We hope that you choke … that you choke
We hope that you choke … that you choke
We hope that you choke … that you choke

And as Mass Effect nagged at me, Monday dragged. Specter Shepard, I wouldn’t become her. Tuesday I spent in spiteful darkness. And by Wednesday morning, the pain had become too much. I awoke for the third day in a row to Thom singing:

Wake … from your sleep
The drying of your tears
Today … we escape
We escape.

I looked over at John, who lay beside me. He had downloaded flOw. He had fondled the Home trailer lovingly. We had played Resistance and Uncharted. He was at peace with the PS3, had even grown to love him and his sleek black lines, sharp edges, effortless operation. And even though it would hurt both John and our PS3, I no longer had any choice, no agency, no will. I was defenseless against Mass Effect and the 360 that I longed for. The pain had to end soon.
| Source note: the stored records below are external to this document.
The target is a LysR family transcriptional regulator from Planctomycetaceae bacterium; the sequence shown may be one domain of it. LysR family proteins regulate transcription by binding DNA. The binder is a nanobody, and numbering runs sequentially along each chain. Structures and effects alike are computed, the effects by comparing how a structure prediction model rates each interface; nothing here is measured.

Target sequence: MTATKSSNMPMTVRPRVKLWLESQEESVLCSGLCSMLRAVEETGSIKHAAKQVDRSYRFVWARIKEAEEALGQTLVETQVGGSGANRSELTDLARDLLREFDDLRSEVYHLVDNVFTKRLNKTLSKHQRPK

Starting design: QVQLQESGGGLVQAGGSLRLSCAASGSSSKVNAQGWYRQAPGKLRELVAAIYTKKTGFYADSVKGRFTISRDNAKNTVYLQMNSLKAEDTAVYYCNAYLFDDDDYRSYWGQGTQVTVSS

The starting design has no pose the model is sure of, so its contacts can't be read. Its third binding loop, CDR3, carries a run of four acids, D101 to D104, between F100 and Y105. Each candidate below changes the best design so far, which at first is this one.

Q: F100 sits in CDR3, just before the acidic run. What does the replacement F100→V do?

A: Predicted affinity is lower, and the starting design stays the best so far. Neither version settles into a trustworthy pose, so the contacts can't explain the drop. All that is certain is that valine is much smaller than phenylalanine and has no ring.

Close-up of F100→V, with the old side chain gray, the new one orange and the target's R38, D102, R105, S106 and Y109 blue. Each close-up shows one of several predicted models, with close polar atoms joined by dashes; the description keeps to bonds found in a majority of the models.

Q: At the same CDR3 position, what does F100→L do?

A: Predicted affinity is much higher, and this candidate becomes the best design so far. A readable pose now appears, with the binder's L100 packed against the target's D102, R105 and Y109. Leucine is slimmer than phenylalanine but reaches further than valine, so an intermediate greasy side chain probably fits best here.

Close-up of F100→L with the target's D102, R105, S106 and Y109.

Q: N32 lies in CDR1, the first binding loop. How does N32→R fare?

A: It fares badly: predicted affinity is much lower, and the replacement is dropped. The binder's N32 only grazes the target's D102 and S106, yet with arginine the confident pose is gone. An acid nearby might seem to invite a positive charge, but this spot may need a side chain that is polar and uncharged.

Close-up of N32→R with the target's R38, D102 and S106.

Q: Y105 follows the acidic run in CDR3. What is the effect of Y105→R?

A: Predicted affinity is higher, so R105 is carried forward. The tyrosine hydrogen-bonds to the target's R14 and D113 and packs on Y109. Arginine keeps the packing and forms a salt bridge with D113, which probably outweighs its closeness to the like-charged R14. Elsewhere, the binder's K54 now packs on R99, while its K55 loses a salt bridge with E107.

And at lunch that day as I slipped out of the office, I looked at John before closing the door behind me.

Pack and get dressed
Before your father hears us
Before … all hell … breaks loose.

At 45 miles per hour, I raced to Best Buy. And there, so near the floor, so hidden from view, I saw her. She had been waiting. $350 later plus tax, I triumphantly threw the 360 in my trunk. It was mine. I would play Mass Effect! I would be Specter Shepard! I would fight Matriarch Benezia, and I would take Saren down! I roared in my victory over the console gods.

We hope that you choke … that you choke
We hope that you choke … that you choke
We hope that you choke … that you choke

And with that final curse, Thom York stopped singing.

Now we are one
In everlasting peace

But the next day, my wallet began crying, and I once again heard the deafening roar of the console gods’ laughter. I had won the battle, but they had won the war.